Zhang Xin, the China office manager of Leptos Estates, landed the job the moment Cyprus initiated its own property investment scheme in 2012. She explained that most Chinese are not concerned about a return on their investments so much as they are concerned about enrolling their children into an international school. 

Qiao confirmed this sentiment. "I think it's much easier to get into a top university in China if you can claim permanent residence in another country. But now that we are here, I actually prefer our daughter attend an actual foreign university."

Lisa Li, who immigrated to Canada two years ago, has only positive words to say about that nation's education, environment and inclusiveness.

But she has nonetheless found it rather difficult to blend in. "Canada is very open and inclusive compared to many other countries. But it's still not easy to make friends with [Canadians], and the language barrier is a deep chasm," Li told the Global Times.

"There are other problems we have to face, such as racism, guns, the use of cannabis [legal for recreational purposes in Canada], and excessive sex education in their schools," Li lamented, adding that as her children are only in kindergarten, she has not given much thought yet as to where they should attend university.

Gaokao immigrants

Officially, whether or not a foreign residence makes it easier for Chinese students to be accepted into a top-tier Chinese university remains unclear.

Wang, head of a Beijing-based educational company that consults with foreign students who wish to take part in China's gaokao, told the Global Times that there is a "big misunderstanding" about Golden Visas and the gimmicky taglines being used to bait Chinese investors.

"When it comes to the gaokao, there is a huge difference between having a Chinese nationality with a foreign residence and being a Chinese from a foreign country," Wang said.

According to Wang, the official policy about Chinese nationals obtaining foreign residences was tightened after news about "gaokao immigrants" went viral. "For Chinese with foreign nationalities, they are treated the same as real foreigners, so it is much easier for them to get admitted by a top university in China."

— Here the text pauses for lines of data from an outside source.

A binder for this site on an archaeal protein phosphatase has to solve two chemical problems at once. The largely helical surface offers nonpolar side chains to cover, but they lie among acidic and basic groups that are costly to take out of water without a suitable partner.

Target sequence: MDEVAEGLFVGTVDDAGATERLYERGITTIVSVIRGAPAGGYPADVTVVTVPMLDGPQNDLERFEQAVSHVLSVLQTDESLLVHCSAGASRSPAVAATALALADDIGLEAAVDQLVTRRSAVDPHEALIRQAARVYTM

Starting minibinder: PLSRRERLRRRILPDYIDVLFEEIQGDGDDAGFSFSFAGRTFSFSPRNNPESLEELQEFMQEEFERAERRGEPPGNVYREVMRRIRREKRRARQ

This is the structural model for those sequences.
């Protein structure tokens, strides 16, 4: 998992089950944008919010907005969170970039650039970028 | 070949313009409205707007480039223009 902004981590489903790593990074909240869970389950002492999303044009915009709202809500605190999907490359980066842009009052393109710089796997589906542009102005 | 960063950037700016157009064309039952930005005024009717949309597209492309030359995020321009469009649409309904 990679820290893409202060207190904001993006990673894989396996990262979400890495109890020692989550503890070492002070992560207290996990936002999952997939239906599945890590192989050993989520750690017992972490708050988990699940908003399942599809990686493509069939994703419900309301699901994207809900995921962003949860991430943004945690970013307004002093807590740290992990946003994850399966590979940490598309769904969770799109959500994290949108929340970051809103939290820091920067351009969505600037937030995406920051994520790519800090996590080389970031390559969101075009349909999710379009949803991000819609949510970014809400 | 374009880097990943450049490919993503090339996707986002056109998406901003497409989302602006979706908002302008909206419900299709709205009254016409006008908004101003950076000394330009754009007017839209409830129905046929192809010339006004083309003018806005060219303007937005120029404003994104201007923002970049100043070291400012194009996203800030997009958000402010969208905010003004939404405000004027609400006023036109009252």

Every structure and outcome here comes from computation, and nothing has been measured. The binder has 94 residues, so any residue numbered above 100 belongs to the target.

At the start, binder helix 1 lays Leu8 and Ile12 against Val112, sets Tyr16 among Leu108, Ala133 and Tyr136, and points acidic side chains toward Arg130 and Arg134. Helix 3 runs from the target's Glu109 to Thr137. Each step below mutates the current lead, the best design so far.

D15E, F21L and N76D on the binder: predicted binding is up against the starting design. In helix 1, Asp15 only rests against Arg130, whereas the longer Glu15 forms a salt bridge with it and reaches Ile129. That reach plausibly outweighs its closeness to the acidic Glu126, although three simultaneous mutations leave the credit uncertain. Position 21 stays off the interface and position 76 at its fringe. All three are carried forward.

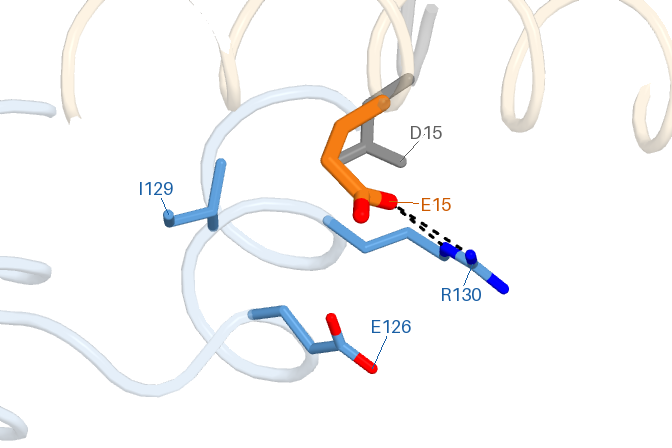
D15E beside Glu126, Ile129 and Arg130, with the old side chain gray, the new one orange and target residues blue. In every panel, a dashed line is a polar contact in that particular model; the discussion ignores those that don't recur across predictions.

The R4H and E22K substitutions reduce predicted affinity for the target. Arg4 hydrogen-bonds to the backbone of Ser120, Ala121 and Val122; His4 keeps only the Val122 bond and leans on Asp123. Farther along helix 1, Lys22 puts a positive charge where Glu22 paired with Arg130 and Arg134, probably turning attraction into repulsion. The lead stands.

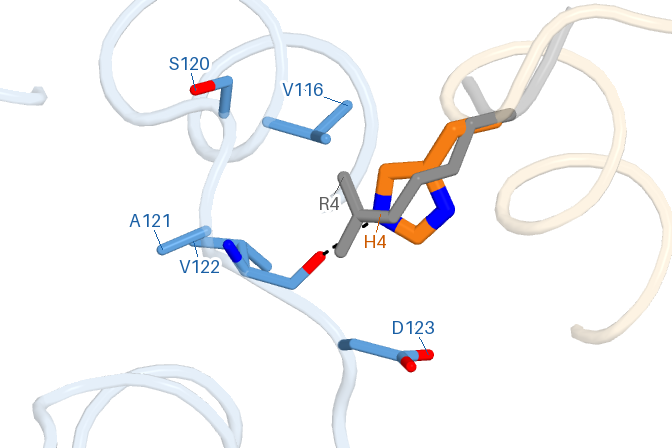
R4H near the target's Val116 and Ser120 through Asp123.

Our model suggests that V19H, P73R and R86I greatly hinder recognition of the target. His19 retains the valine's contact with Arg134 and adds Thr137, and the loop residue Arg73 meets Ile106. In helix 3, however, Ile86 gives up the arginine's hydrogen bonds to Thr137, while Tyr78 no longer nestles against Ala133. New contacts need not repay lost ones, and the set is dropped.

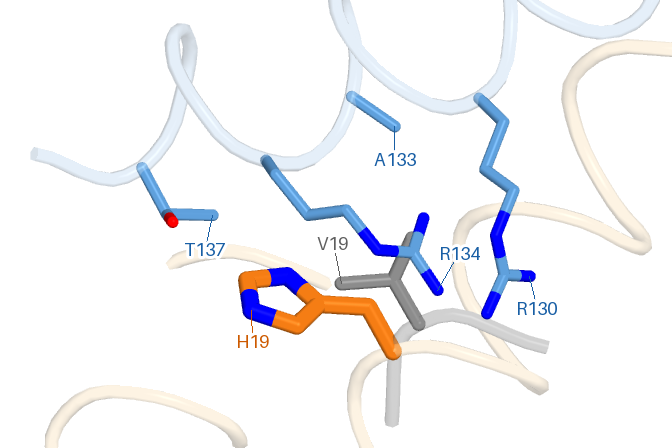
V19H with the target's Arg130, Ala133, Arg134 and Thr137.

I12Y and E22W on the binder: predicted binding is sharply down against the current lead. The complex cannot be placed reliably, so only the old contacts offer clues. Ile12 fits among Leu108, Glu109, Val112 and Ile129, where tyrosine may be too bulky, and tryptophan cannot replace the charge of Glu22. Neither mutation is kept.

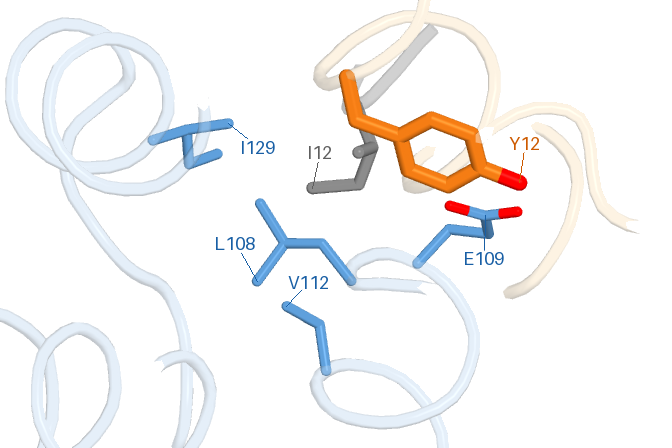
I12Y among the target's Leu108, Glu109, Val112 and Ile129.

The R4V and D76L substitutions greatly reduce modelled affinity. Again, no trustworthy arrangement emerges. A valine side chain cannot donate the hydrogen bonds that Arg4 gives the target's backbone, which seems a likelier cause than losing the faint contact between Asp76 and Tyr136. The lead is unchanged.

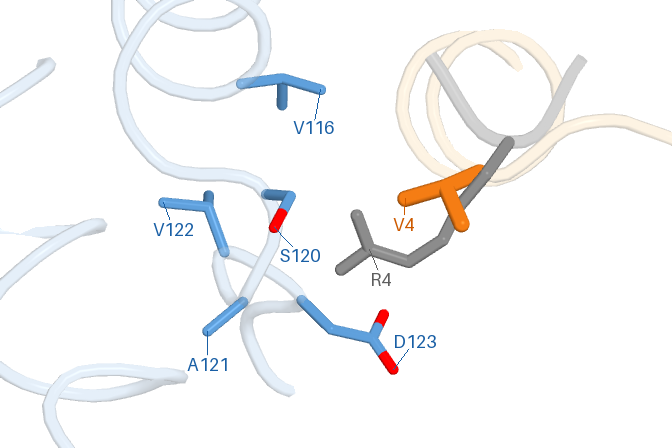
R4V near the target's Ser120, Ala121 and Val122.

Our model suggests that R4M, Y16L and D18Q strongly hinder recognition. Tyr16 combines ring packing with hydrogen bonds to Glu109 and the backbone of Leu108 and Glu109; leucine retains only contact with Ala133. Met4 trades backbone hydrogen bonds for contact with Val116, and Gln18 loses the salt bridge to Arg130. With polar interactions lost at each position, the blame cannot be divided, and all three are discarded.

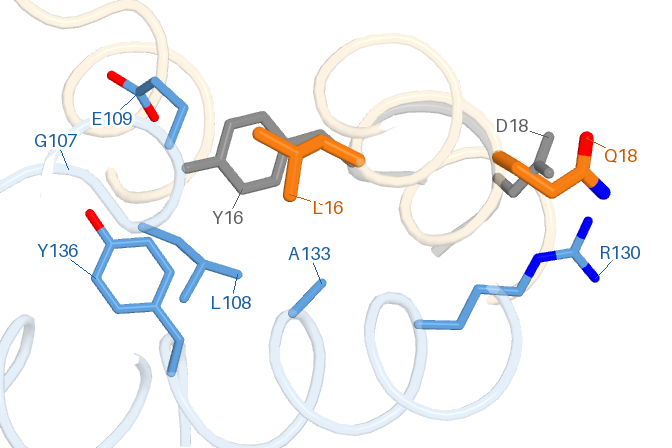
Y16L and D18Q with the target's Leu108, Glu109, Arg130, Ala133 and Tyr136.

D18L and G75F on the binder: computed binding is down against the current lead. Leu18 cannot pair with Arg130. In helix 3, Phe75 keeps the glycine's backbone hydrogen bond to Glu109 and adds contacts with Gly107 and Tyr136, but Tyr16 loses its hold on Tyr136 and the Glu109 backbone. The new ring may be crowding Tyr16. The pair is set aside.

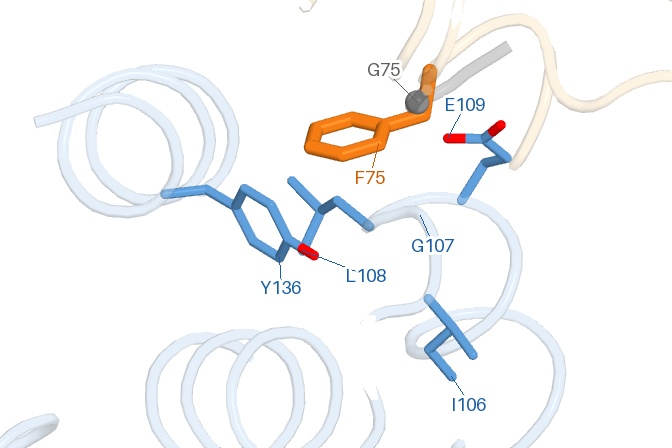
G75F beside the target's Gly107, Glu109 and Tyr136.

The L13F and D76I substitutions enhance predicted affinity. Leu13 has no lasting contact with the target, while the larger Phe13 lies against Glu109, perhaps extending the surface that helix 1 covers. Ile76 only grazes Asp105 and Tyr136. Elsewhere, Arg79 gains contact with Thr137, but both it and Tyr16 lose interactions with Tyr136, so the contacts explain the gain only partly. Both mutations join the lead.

"But the amount of time you have to spend overseas should not be ignored," Wang warned. "It is required that you hold a valid foreign passport for more than four years and can prove that you lived abroad for more than two years in the past four years."

"If the prescribed qualifications are met, all you need to do is take a test and fill out an application," said Wang.

No such thing as a shortcut

But the requirements are vastly different for those Chinese claiming a foreign residence. 

Wang told the Global Times that it is almost impossible for Chinese with foreign residence to get into any top Chinese universities with negligible effort. 

"The difficulty is almost the same as the gaokao is for mainland students. The only difference may be in the subject matter. Politics and biology are not included in the joint admission exam, and there is a different emphasis in the other subjects," Wang said.

"It is required," Wang explained, "that those students and at least one of their parents must live in the country of their foreign residence for a continuous two-year period and a cumulative period of no less than 18 months."

For those Chinese who are pursuing shortcuts, Wang suggested they ask themselves two profound questions: whether they are willing to trade their Chinese nationalities just for the chance of their kid getting into a top university in China, and if they are prepared for potential changes in the policy.